__About this exercise__
Your answer must consist of the records below, reproduced exactly, with every picture removed.

__Material for this exercise__

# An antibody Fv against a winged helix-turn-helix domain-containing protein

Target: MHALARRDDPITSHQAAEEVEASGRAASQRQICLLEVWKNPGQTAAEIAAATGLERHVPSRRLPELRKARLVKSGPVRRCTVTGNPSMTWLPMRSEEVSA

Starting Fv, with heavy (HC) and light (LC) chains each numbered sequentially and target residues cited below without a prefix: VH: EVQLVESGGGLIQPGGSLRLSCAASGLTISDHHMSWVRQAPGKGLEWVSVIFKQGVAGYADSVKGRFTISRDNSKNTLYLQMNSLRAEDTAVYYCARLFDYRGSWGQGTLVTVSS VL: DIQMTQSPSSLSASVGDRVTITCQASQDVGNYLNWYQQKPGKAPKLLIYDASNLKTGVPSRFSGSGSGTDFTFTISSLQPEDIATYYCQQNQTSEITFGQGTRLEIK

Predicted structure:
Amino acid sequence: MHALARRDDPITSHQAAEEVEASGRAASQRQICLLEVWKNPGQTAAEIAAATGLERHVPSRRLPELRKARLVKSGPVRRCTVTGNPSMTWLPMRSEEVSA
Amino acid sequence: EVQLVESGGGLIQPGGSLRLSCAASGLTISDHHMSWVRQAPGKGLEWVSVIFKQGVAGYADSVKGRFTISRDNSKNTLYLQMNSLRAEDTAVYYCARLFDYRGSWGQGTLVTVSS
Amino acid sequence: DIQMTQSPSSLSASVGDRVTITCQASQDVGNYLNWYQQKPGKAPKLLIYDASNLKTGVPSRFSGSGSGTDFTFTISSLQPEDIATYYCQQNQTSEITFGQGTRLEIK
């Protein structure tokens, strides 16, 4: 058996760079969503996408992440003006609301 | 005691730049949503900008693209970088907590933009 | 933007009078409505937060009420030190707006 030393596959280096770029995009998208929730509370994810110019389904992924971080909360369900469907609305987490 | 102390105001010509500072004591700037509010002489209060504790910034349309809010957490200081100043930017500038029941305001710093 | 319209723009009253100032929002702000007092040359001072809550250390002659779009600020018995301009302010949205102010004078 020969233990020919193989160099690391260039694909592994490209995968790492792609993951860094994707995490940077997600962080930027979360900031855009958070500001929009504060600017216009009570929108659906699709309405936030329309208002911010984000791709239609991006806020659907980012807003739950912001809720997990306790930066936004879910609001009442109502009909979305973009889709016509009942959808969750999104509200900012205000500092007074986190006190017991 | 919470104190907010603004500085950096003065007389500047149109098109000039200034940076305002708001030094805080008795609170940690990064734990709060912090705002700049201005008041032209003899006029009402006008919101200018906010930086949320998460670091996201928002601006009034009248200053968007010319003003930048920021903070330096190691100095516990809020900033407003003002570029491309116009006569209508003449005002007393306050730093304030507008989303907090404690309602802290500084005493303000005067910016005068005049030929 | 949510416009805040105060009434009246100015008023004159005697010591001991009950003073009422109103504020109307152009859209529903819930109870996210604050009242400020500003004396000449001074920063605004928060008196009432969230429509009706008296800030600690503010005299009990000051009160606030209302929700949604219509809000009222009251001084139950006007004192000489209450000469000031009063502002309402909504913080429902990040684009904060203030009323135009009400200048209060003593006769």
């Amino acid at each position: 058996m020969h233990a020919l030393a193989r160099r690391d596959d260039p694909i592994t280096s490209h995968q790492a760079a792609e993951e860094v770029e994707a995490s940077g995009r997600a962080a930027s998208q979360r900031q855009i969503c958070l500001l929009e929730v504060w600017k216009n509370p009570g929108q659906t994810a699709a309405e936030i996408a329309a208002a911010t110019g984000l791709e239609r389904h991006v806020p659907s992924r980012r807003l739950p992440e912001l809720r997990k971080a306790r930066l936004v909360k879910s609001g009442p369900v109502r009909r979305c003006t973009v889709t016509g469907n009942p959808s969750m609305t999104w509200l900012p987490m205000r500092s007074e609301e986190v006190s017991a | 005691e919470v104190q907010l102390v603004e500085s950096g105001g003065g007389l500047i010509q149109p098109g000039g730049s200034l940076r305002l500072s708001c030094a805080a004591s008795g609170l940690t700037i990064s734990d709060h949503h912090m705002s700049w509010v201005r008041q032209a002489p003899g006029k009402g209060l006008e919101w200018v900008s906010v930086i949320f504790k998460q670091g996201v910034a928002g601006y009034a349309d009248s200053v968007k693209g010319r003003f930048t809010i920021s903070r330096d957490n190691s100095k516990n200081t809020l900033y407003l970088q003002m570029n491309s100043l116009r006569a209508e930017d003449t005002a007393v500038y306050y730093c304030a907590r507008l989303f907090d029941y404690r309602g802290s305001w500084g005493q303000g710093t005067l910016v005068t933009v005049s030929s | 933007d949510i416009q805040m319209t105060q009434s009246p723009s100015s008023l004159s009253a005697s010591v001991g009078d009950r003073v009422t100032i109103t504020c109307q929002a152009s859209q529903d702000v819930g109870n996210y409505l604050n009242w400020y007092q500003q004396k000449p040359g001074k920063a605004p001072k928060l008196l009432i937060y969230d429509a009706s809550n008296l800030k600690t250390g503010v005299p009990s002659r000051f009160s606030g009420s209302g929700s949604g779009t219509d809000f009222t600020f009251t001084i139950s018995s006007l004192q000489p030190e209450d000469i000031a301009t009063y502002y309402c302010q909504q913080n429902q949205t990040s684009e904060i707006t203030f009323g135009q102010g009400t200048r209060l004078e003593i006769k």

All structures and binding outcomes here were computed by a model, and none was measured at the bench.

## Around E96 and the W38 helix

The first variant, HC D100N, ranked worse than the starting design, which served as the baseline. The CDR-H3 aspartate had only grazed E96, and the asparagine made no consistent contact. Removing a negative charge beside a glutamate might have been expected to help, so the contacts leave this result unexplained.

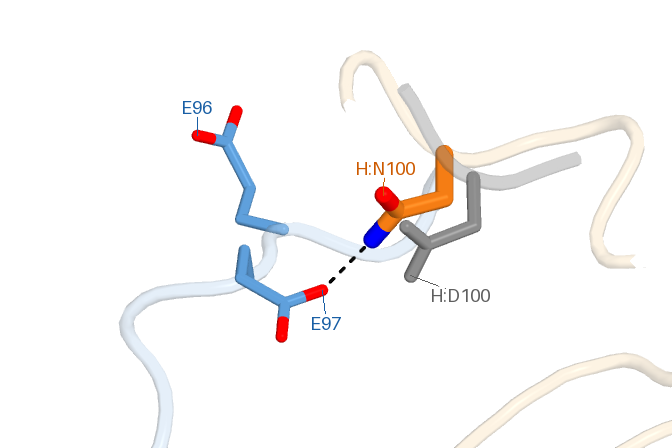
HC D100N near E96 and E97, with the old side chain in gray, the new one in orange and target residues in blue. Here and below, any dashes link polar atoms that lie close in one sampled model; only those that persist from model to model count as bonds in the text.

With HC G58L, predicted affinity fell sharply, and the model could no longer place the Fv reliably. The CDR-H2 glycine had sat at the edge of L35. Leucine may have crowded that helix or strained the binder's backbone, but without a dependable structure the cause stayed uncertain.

__Finished task__
# An antibody Fv against a winged helix-turn-helix domain-containing protein

Target: MHALARRDDPITSHQAAEEVEASGRAASQRQICLLEVWKNPGQTAAEIAAATGLERHVPSRRLPELRKARLVKSGPVRRCTVTGNPSMTWLPMRSEEVSA

Starting Fv, with heavy (HC) and light (LC) chains each numbered sequentially and target residues cited below without a prefix: VH: EVQLVESGGGLIQPGGSLRLSCAASGLTISDHHMSWVRQAPGKGLEWVSVIFKQGVAGYADSVKGRFTISRDNSKNTLYLQMNSLRAEDTAVYYCARLFDYRGSWGQGTLVTVSS VL: DIQMTQSPSSLSASVGDRVTITCQASQDVGNYLNWYQQKPGKAPKLLIYDASNLKTGVPSRFSGSGSGTDFTFTISSLQPEDIATYYCQQNQTSEITFGQGTRLEIK

Predicted structure:
Amino acid sequence: MHALARRDDPITSHQAAEEVEASGRAASQRQICLLEVWKNPGQTAAEIAAATGLERHVPSRRLPELRKARLVKSGPVRRCTVTGNPSMTWLPMRSEEVSA
Amino acid sequence: EVQLVESGGGLIQPGGSLRLSCAASGLTISDHHMSWVRQAPGKGLEWVSVIFKQGVAGYADSVKGRFTISRDNSKNTLYLQMNSLRAEDTAVYYCARLFDYRGSWGQGTLVTVSS
Amino acid sequence: DIQMTQSPSSLSASVGDRVTITCQASQDVGNYLNWYQQKPGKAPKLLIYDASNLKTGVPSRFSGSGSGTDFTFTISSLQPEDIATYYCQQNQTSEITFGQGTRLEIK
């Protein structure tokens, strides 16, 4: 058996760079969503996408992440003006609301 | 005691730049949503900008693209970088907590933009 | 933007009078409505937060009420030190707006 030393596959280096770029995009998208929730509370994810110019389904992924971080909360369900469907609305987490 | 102390105001010509500072004591700037509010002489209060504790910034349309809010957490200081100043930017500038029941305001710093 | 319209723009009253100032929002702000007092040359001072809550250390002659779009600020018995301009302010949205102010004078 020969233990020919193989160099690391260039694909592994490209995968790492792609993951860094994707995490940077997600962080930027979360900031855009958070500001929009504060600017216009009570929108659906699709309405936030329309208002911010984000791709239609991006806020659907980012807003739950912001809720997990306790930066936004879910609001009442109502009909979305973009889709016509009942959808969750999104509200900012205000500092007074986190006190017991 | 919470104190907010603004500085950096003065007389500047149109098109000039200034940076305002708001030094805080008795609170940690990064734990709060912090705002700049201005008041032209003899006029009402006008919101200018906010930086949320998460670091996201928002601006009034009248200053968007010319003003930048920021903070330096190691100095516990809020900033407003003002570029491309116009006569209508003449005002007393306050730093304030507008989303907090404690309602802290500084005493303000005067910016005068005049030929 | 949510416009805040105060009434009246100015008023004159005697010591001991009950003073009422109103504020109307152009859209529903819930109870996210604050009242400020500003004396000449001074920063605004928060008196009432969230429509009706008296800030600690503010005299009990000051009160606030209302929700949604219509809000009222009251001084139950006007004192000489209450000469000031009063502002309402909504913080429902990040684009904060203030009323135009009400200048209060003593006769």
């Amino acid at each position: 058996m020969h233990a020919l030393a193989r160099r690391d596959d260039p694909i592994t280096s490209h995968q790492a760079a792609e993951e860094v770029e994707a995490s940077g995009r997600a962080a930027s998208q979360r900031q855009i969503c958070l500001l929009e929730v504060w600017k216009n509370p009570g929108q659906t994810a699709a309405e936030i996408a329309a208002a911010t110019g984000l791709e239609r389904h991006v806020p659907s992924r980012r807003l739950p992440e912001l809720r997990k971080a306790r930066l936004v909360k879910s609001g009442p369900v109502r009909r979305c003006t973009v889709t016509g469907n009942p959808s969750m609305t999104w509200l900012p987490m205000r500092s007074e609301e986190v006190s017991a | 005691e919470v104190q907010l102390v603004e500085s950096g105001g003065g007389l500047i010509q149109p098109g000039g730049s200034l940076r305002l500072s708001c030094a805080a004591s008795g609170l940690t700037i990064s734990d709060h949503h912090m705002s700049w509010v201005r008041q032209a002489p003899g006029k009402g209060l006008e919101w200018v900008s906010v930086i949320f504790k998460q670091g996201v910034a928002g601006y009034a349309d009248s200053v968007k693209g010319r003003f930048t809010i920021s903070r330096d957490n190691s100095k516990n200081t809020l900033y407003l970088q003002m570029n491309s100043l116009r006569a209508e930017d003449t005002a007393v500038y306050y730093c304030a907590r507008l989303f907090d029941y404690r309602g802290s305001w500084g005493q303000g710093t005067l910016v005068t933009v005049s030929s | 933007d949510i416009q805040m319209t105060q009434s009246p723009s100015s008023l004159s009253a005697s010591v001991g009078d009950r003073v009422t100032i109103t504020c109307q929002a152009s859209q529903d702000v819930g109870n996210y409505l604050n009242w400020y007092q500003q004396k000449p040359g001074k920063a605004p001072k928060l008196l009432i937060y969230d429509a009706s809550n008296l800030k600690t250390g503010v005299p009990s002659r000051f009160s606030g009420s209302g929700s949604g779009t219509d809000f009222t600020f009251t001084i139950s018995s006007l004192q000489p030190e209450d000469i000031a301009t009063y502002y309402c302010q909504q913080n429902q949205t990040s684009e904060i707006t203030f009323g135009q102010g009400t200048r209060l004078e003593i006769k």

All structures and binding outcomes here were computed by a model, and none was measured at the bench.

## Around E96 and the W38 helix

The first variant, HC D100N, ranked worse than the starting design, which served as the baseline. The CDR-H3 aspartate had only grazed E96, and the asparagine made no consistent contact. Removing a negative charge beside a glutamate might have been expected to help, so the contacts leave this result unexplained.

HC D100N near E96 and E97, with the old side chain in gray, the new one in orange and target residues in blue. Here and below, any dashes link polar atoms that lie close in one sampled model; only those that persist from model to model count as bonds in the text.

With HC G58L, predicted affinity fell sharply, and the model could no longer place the Fv reliably. The CDR-H2 glycine had sat at the edge of L35. Leucine may have crowded that helix or strained the binder's backbone, but without a dependable structure the cause stayed uncertain.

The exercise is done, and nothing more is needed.